Medically ill patients often have psychiatric illness. Physicians can and should detect and diagnose these illnesses during their standard medical assessment. All that is required is knowledge of key questions to ask patients, awareness of the clinical signs that may be observed, and an appreciation of the value of additional information from relatives, other clinicians, and the medical record.
The aims are to detect and diagnose psychiatric disorders; assess the risk of self-harm or harm to others; establish the need for treatment or referral for a psychiatric opinion; provide the basis for clear and effective communication with a psychiatrist; and to communicate to the patient that you are interested in all aspects of their suffering and thereby establish a clinically effective relationship with them.

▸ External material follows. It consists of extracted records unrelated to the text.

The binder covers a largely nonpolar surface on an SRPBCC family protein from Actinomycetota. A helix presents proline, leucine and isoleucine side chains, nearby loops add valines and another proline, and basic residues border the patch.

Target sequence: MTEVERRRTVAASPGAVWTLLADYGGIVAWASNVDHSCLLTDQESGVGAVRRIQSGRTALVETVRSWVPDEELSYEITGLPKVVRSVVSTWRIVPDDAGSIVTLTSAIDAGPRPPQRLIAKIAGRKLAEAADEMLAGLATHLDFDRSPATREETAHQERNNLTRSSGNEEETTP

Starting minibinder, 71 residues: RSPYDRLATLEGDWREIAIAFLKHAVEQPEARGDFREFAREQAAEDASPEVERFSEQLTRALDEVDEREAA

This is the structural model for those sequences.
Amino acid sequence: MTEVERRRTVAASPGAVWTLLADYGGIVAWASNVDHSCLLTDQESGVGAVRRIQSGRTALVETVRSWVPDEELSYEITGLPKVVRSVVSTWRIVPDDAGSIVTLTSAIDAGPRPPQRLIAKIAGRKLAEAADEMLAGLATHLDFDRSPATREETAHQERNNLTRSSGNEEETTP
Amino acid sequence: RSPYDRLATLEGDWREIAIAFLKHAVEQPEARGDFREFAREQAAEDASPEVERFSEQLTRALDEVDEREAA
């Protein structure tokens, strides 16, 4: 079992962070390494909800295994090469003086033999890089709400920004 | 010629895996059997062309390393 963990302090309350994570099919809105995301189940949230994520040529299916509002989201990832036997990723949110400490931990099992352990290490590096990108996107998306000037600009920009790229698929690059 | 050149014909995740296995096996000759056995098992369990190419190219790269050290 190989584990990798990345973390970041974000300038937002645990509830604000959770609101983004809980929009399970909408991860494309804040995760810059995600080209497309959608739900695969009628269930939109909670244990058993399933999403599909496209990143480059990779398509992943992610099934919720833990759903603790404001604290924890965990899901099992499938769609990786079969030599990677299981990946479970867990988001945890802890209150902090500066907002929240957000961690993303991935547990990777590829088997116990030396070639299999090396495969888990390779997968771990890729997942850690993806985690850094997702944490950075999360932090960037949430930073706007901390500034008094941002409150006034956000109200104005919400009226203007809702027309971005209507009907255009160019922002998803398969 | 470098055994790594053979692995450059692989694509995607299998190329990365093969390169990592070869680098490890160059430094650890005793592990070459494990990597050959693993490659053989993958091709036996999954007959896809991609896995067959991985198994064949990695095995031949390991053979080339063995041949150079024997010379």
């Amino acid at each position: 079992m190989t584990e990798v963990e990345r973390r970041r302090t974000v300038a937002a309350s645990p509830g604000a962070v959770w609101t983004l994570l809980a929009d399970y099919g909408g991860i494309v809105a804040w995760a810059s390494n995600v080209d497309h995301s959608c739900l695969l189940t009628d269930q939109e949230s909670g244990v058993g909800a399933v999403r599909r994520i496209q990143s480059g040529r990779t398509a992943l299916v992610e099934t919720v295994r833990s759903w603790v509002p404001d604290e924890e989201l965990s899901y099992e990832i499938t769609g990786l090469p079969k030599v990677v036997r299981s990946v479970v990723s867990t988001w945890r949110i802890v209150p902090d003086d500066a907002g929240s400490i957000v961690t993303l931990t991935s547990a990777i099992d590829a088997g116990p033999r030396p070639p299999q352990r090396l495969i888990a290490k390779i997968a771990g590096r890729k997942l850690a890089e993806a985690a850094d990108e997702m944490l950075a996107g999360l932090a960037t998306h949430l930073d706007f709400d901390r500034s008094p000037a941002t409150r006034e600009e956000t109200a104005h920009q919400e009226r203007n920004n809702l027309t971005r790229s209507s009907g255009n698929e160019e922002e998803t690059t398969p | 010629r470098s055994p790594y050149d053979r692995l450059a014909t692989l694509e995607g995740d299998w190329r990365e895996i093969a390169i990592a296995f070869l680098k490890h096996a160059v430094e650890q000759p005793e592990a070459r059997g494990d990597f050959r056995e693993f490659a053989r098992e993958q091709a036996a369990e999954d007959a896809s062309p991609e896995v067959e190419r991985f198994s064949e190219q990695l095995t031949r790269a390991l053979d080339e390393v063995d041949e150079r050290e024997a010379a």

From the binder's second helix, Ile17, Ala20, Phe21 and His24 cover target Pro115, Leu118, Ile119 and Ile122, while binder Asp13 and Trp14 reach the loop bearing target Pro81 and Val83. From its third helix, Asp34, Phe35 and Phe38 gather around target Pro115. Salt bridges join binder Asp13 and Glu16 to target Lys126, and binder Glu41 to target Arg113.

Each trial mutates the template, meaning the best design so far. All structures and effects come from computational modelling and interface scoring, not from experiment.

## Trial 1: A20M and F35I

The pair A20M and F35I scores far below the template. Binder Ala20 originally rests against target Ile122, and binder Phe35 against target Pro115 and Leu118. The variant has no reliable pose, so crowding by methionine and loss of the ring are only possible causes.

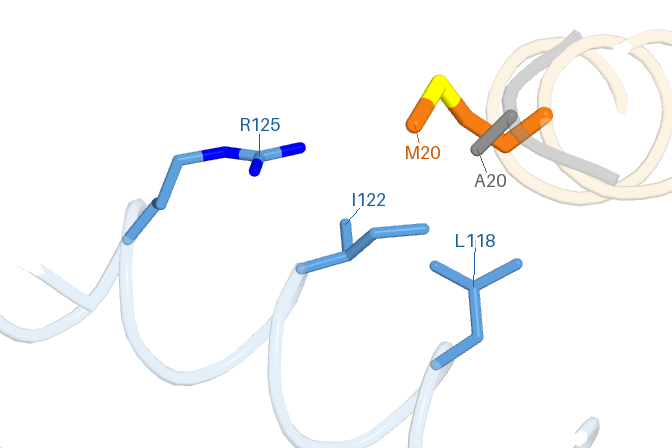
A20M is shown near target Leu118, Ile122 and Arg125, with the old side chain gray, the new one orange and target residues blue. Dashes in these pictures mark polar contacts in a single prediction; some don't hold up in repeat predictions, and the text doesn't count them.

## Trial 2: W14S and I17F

https://oxfordmedicine.com/view/10.1093/med/9780198746690.001.0001/med-9780198746690-chapter-620
 
My emphasis :
Medically ill patients often have psychiatric illness. Physicians can and should detect and diagnose these illnesses during their standard medical assessment.

Which one of these sentences is the one we're supposed to assume is the one intended?

1) Physicians can and should detect and diagnose these physical illnesses
2) Physicians can and should detect and diagnose these mental illnesses
 
The whole concept is totally back to front.
Say someone finds a lump. Unsurprisingly they become anxious about it, try to get a doctors appointment and find the first available one is in 3 weeks time. Naturally, they continue to feel more anxious, maybe start to lose sleep, so feel more tired, unable to concentrate etc.

Finally they get to see a doctor who then, after examination of said lump, decides the patient also has anxiety so as well as booking them for a hospital appointment (for which they might have to wait several weeks more) to have the lump checked, refer them for a cbt course; of course I don't think, from what I have read, that it is that straightforward even under IAPT. So now they get even more anxious by people asking them about all sorts of non-related issues that might be 'causing' their anxiety.

How is this helping the patient, and how is it cost efficient?
 
Medically ill patients often have psychiatric illness.
'Often'? Really? Are they sure they didn't mean 'occasionally' but just spelled it wrong :whistle:? But seriously, can they produce actual evidence (real statistics, not something just made up in their own heads) that this is often the case? Nope, didn't think so...
 
Was it an add for Heineken that claimed it was the beer that could reach parts others can't?

Is Michael Sharpe trying to claim psychiatry is the "Heineken" of the medical world?

Unlike Heineken, whose fans presumably like it and derive some satisfaction and pleasure from drinking it, psychiatry seems to satisfy very few of it's patients while it continually advertises for new ones. It certainly doesn't cure many.

Still, I'd be very happy to let Prof Sharpe examine all the patients with haemorrhoids. Perhaps he can fix those?